[The task]: Throughout the entries below, report every line where "model" is found.

[Source data]:
^^^^^^^^^^^^^^^^
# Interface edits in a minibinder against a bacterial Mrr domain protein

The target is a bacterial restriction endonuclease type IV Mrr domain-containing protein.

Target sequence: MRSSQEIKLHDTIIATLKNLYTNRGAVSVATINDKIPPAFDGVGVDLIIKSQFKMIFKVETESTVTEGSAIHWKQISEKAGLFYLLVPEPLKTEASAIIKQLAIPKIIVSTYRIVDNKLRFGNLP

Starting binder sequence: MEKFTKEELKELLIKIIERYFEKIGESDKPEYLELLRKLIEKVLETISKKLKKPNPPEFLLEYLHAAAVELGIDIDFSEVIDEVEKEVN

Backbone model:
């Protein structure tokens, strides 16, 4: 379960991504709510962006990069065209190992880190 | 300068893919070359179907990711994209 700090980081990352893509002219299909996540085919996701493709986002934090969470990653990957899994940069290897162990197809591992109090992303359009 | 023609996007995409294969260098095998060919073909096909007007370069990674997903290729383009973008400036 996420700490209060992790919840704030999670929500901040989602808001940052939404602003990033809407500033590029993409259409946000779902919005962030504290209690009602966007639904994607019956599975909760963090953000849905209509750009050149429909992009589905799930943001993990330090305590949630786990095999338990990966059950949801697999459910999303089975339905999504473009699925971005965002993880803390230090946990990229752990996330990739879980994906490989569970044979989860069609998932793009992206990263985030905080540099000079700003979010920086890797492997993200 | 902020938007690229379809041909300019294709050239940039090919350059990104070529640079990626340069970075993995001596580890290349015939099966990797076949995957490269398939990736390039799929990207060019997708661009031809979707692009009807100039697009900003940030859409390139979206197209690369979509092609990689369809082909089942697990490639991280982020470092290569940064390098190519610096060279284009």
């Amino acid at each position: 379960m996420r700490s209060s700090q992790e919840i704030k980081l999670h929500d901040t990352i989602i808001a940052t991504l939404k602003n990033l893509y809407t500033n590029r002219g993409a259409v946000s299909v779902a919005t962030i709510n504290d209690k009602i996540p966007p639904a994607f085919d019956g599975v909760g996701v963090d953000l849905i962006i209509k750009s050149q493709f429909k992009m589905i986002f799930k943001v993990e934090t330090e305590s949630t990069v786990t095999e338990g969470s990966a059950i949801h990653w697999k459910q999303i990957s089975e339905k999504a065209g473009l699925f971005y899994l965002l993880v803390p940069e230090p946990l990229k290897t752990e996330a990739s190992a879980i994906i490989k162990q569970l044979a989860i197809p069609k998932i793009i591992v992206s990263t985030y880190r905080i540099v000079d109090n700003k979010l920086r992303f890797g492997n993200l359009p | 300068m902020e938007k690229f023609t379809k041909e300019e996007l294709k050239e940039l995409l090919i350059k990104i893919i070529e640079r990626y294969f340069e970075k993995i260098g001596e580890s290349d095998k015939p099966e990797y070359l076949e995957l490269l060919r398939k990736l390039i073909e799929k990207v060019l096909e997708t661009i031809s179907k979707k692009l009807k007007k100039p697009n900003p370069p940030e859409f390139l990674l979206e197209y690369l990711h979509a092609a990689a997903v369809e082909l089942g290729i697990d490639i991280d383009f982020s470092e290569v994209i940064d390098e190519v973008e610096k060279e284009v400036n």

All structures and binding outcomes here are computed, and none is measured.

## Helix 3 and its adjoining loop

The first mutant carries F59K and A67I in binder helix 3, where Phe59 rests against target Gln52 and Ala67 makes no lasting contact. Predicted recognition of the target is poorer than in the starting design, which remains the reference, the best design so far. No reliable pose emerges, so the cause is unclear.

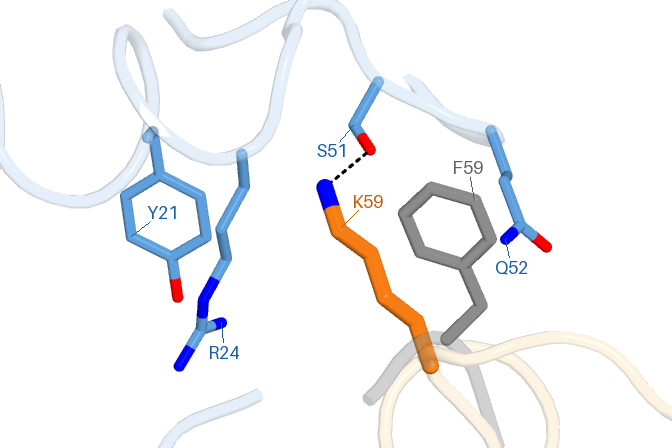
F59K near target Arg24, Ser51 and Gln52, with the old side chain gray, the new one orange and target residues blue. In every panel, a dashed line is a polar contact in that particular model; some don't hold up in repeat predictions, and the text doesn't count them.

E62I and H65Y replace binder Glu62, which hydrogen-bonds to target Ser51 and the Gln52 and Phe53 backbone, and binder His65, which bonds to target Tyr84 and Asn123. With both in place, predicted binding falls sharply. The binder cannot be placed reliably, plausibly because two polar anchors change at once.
^^^^^^^^^^^^^^^^
[Response to the task]:
Backbone model:
F59K near target Arg24, Ser51 and Gln52, with the old side chain gray, the new one orange and target residues blue. In every panel, a dashed line is a polar contact in that particular model; some don't hold up in repeat predictions, and the text doesn't count them.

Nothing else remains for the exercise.